6. What are the Revenue and Collateral Requirements for Short-Term Business Loans?
There is more flexibility in revenue requirements than that of long-term business loans, and personal collateral is rarely required. The ability to easily attain liquidity is a key advantage of short-term loans for businesses, specifically with alternative lenders like online platforms, who understand the unique requirements and cash flow fluctuations of a company. Generally speaking, a business must deposit a minimum of $15,000 per month in sales through a business bank account month over month to qualify. This method is ideal, especially when managing savings and adjusting to the ups and downs of business finances. Importantly, there is no limit to the amount of revenue that a business can deposit annually.
7. What Financial Statement are Required for Short-Term Business Loans?
In general, the requirements for short-term financing are much less than the long-term alternative. The primary documentation needed generally consists of;
- 3 to 4 months of business bank statements, which serve to qualify your business for funding.
- Some lending products may also request Merchant Processing Statements (if applicable)
- Business tax returns are typically not required unless the loan request is greater than $100,000 to $250,000 and above.

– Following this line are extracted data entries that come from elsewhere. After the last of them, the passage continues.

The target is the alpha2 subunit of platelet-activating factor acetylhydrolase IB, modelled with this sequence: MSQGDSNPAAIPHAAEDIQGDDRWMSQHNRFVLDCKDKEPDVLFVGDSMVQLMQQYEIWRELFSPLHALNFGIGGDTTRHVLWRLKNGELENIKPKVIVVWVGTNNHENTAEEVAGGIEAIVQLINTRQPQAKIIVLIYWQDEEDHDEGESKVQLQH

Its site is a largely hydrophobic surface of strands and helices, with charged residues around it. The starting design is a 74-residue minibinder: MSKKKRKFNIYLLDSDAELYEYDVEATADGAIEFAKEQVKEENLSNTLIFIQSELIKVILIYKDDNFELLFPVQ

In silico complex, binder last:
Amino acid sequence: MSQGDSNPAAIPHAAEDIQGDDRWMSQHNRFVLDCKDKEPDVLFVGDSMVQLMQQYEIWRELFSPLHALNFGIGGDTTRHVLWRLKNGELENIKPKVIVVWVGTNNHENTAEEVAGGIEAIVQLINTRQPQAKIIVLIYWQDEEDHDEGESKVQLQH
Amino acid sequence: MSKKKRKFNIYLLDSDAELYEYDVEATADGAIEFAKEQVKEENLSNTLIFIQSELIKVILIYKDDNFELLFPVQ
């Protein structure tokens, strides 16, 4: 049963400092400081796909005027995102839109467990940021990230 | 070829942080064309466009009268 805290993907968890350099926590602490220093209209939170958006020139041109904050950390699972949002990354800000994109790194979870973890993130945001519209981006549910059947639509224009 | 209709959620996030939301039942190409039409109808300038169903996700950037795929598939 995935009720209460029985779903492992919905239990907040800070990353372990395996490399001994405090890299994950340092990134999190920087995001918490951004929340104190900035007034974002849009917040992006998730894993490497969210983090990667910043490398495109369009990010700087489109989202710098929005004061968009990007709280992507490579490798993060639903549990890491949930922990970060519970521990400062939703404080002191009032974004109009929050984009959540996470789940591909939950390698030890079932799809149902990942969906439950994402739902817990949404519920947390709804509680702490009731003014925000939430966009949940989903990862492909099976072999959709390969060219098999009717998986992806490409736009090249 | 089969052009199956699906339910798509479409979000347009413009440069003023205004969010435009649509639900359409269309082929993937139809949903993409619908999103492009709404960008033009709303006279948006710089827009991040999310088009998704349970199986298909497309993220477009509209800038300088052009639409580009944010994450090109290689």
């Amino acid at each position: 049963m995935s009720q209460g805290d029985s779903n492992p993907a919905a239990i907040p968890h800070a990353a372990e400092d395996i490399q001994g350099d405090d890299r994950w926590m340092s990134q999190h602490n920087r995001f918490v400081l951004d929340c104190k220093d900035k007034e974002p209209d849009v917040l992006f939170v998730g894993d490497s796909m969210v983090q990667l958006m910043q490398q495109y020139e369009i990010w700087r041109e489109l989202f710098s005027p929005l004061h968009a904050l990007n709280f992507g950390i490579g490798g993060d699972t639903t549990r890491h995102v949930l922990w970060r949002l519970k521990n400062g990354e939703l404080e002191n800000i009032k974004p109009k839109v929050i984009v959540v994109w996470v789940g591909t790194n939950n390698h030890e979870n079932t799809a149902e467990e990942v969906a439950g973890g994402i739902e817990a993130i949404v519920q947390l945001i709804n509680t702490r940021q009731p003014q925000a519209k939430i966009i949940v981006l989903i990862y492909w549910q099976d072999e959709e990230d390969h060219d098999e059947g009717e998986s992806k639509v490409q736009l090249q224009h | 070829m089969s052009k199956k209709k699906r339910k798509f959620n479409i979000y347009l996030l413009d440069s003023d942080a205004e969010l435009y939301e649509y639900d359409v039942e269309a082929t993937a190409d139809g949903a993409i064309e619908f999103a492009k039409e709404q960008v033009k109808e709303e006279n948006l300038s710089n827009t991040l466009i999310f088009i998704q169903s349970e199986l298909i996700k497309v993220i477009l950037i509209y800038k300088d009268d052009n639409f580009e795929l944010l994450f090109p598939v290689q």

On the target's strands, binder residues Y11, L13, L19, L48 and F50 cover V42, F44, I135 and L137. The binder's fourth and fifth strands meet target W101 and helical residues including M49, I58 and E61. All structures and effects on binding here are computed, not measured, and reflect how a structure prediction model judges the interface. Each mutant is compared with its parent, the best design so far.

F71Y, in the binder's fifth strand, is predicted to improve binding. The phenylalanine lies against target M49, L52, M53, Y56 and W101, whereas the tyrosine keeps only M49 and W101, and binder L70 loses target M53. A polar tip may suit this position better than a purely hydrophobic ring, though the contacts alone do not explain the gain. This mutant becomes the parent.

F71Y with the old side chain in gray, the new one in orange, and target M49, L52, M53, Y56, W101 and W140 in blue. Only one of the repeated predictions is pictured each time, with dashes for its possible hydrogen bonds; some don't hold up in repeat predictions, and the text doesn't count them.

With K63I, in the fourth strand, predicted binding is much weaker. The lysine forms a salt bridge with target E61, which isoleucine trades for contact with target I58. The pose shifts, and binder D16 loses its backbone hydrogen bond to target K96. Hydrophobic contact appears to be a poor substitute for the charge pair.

- Certain situations where there is noticeable seasonality to the business, there might also be requests for additional bank statements and/or account receivable reports.

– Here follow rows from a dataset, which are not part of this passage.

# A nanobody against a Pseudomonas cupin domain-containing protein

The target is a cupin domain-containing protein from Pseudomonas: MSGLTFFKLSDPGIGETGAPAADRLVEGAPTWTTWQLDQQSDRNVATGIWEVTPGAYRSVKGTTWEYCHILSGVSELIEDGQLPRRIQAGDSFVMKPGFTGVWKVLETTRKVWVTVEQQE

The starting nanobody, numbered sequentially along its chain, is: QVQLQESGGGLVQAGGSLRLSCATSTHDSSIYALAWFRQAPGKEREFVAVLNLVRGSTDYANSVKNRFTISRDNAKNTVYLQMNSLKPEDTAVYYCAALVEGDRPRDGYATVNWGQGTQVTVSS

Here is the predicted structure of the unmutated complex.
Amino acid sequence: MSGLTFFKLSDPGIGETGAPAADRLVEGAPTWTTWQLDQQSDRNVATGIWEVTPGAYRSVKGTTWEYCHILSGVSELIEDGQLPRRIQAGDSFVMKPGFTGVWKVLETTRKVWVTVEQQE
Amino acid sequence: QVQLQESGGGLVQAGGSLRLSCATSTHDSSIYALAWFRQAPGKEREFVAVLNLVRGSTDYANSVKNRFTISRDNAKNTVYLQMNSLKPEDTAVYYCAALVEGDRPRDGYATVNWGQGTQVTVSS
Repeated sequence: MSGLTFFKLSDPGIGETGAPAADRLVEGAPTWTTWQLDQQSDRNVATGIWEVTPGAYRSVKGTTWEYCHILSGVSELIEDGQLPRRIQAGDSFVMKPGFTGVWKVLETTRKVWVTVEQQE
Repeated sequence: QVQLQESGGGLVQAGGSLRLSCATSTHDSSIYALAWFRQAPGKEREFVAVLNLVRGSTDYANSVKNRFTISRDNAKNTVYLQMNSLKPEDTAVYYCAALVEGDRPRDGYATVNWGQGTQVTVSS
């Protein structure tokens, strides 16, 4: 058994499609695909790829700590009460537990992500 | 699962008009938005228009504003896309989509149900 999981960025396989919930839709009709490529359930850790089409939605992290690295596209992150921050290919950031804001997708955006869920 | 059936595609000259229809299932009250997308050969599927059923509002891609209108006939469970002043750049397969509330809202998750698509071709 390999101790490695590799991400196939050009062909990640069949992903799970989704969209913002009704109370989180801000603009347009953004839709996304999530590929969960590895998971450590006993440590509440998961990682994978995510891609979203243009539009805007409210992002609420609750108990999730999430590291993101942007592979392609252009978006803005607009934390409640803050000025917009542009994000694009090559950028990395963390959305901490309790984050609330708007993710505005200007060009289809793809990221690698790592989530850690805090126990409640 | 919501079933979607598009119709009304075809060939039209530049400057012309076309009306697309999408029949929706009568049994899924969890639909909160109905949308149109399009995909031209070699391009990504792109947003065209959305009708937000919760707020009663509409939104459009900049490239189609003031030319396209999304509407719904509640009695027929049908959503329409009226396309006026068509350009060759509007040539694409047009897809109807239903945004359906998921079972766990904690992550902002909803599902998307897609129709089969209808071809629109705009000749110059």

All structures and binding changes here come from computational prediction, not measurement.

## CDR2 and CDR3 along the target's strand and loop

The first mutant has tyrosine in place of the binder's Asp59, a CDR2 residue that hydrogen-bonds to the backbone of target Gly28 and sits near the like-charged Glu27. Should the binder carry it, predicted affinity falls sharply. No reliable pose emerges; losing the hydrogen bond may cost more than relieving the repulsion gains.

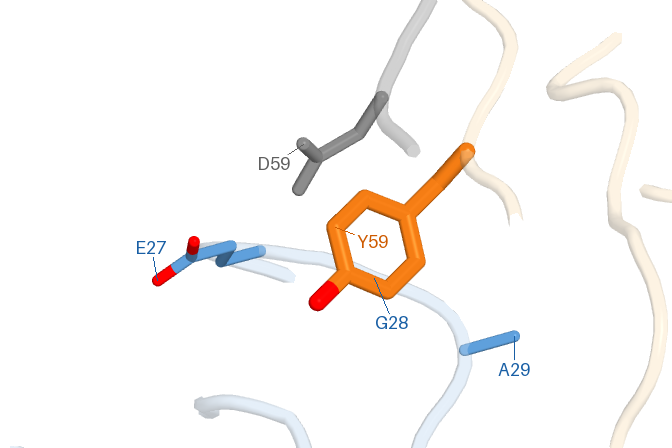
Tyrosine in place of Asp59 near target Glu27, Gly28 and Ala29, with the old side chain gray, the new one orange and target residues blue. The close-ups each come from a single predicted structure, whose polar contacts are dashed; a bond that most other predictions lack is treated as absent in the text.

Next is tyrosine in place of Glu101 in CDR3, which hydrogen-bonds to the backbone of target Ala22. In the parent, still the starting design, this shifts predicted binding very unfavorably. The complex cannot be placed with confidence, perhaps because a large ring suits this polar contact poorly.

8. What are the uses for Short-Term Business Loans?
By far, the biggest reason for short-term financing is business working capital. Managing the business's cash flow is often a challenge, regardless of the size or type of the company. That's where short-term business financing comes in; it moves the decision-making process to the business owner, enabling them to reassess needs throughout the year. However, this also means they may bear disadvantages such as shorter repayment terms and potentially higher interest rates. Nonetheless, these loans allow for urgent needs that may not be eligible for financing through long-term products like business expansion, equipment, supplies, and software. This means the personal assets of small business owners could potentially be at risk for payments should the business default on the loan.
9. Who offers Short-Term Business Loans?
The following entities provide long-term business financing;
- Short-Term Business Lenders/Funders
- Online Business Lenders
- Business Loan Brokers
Short-Term vs. Long-Term Financing: A Detailed Verdict
The big elephant in the room is simple. Long–term financing is clearly more appealing because it offers the ability for the business owner to access more capital at more affordable terms.

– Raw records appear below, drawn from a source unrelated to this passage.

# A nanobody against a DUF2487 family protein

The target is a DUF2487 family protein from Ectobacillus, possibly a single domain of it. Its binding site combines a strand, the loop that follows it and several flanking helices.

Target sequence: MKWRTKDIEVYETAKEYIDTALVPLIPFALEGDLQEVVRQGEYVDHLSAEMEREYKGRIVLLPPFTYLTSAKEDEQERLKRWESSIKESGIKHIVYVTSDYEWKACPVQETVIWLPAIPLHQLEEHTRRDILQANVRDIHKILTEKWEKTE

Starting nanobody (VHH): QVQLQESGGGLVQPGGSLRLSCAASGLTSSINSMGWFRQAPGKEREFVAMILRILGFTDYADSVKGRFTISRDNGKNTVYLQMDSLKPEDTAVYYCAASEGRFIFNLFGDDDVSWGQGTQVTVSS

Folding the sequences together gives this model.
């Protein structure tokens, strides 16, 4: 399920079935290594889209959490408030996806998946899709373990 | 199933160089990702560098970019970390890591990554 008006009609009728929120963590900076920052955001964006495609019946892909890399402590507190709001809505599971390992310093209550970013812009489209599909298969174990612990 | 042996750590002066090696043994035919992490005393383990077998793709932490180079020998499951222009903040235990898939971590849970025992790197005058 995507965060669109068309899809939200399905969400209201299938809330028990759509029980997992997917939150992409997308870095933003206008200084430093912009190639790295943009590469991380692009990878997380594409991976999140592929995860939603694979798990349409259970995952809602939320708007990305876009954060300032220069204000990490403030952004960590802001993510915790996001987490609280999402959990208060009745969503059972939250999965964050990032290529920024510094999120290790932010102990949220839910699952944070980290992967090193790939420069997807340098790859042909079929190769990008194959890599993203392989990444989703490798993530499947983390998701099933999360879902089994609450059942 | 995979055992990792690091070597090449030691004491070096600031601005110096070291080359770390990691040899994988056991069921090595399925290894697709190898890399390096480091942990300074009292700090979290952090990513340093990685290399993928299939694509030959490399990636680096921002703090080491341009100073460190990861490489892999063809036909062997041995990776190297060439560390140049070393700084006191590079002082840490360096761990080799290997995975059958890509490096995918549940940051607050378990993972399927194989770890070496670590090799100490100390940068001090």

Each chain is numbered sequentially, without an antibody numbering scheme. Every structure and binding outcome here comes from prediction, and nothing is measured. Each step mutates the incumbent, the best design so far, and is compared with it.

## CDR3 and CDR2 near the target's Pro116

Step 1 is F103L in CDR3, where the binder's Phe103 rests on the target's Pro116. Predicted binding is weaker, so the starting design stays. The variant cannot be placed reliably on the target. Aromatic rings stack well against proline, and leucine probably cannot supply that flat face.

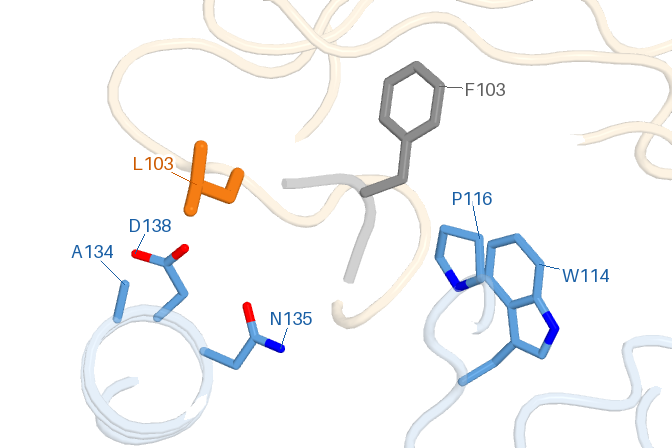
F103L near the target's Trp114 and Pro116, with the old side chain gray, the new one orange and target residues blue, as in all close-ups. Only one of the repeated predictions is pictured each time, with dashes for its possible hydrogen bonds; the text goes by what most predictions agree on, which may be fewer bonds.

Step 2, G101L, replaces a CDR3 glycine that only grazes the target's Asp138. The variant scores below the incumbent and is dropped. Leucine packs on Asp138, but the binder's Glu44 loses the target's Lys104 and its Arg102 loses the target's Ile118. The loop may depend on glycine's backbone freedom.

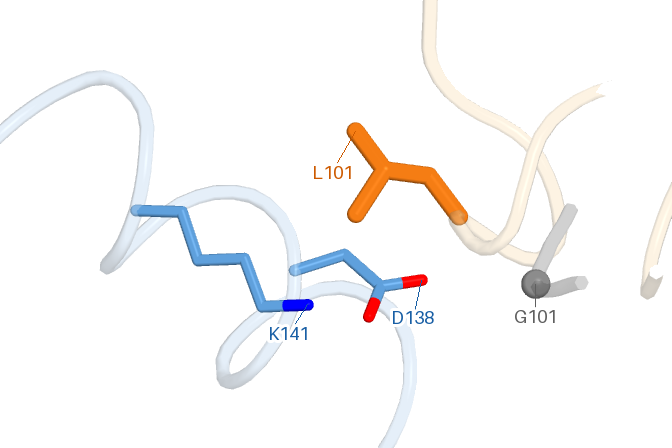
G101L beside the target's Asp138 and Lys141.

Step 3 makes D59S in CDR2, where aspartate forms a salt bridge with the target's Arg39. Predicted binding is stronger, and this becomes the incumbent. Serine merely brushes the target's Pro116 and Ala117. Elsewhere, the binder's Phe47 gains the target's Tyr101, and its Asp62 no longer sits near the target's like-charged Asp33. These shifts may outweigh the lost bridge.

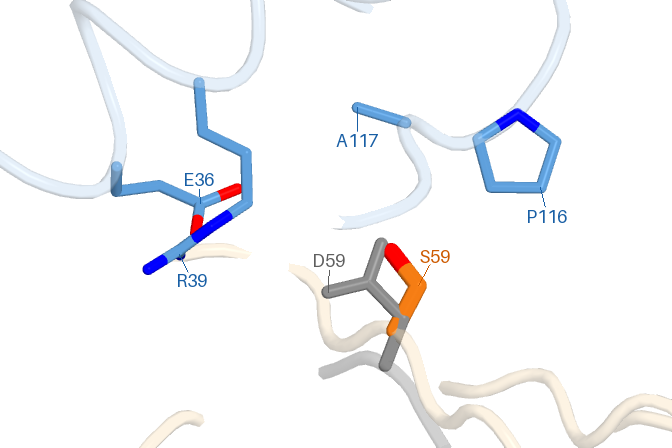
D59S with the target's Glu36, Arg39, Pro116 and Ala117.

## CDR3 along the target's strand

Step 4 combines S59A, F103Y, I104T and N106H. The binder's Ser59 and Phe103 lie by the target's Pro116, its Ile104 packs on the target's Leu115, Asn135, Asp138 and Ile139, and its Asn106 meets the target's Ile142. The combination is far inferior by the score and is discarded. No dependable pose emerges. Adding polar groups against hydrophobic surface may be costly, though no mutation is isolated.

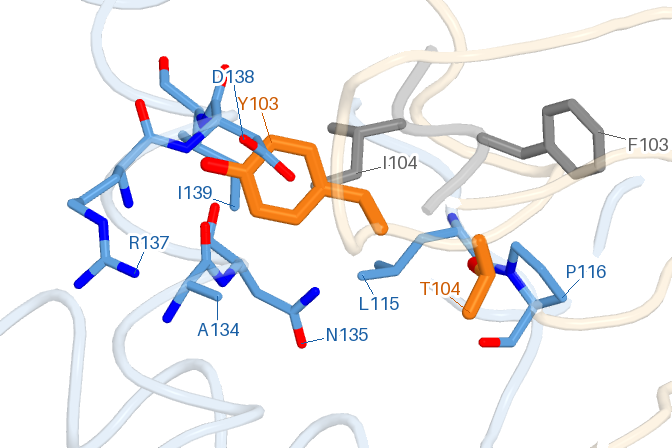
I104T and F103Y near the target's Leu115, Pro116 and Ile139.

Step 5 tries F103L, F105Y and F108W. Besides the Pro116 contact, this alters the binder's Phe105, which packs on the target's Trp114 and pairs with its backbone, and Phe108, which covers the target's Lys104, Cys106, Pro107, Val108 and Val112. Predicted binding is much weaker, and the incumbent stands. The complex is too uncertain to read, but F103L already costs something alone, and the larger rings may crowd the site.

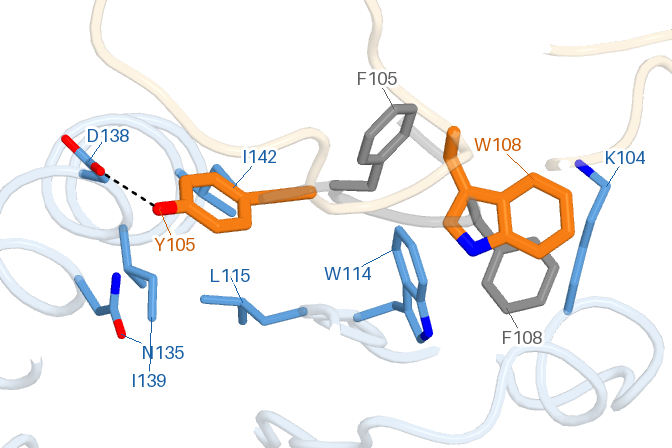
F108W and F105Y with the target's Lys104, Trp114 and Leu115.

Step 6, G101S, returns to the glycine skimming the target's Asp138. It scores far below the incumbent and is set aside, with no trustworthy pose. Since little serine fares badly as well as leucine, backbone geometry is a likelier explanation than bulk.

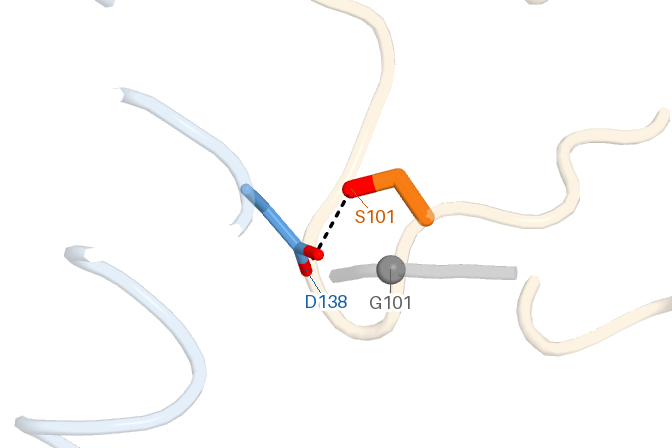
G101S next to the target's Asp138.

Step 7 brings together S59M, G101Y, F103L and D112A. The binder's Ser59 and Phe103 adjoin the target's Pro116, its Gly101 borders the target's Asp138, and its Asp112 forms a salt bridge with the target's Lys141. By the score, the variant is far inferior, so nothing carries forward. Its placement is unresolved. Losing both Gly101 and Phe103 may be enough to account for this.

But life isn't that simple, is it? Long-term financing is not for everyone whether you want it or not! It's difficult to qualify for long-term business loans. Period, Full stop. It is not an option for many business owners; especially the smaller business so don't go thumbing your nose at short-term lending products because it's the fastest-growing segment of the business funding market as of 2024 for a reason.
The true answer is that short-term and long-term business loans are both valuable tools that need to be explored and evaluated to determine what is the best available option and solution to solve the problem, which is acquiring money for the business. So, take your time, explore, evaluate, compare, and then decide.
One thing is for sure, there will be times when the ability to grow your business will require the capital to do so, so be a good detective and discover the possibilities that fit best.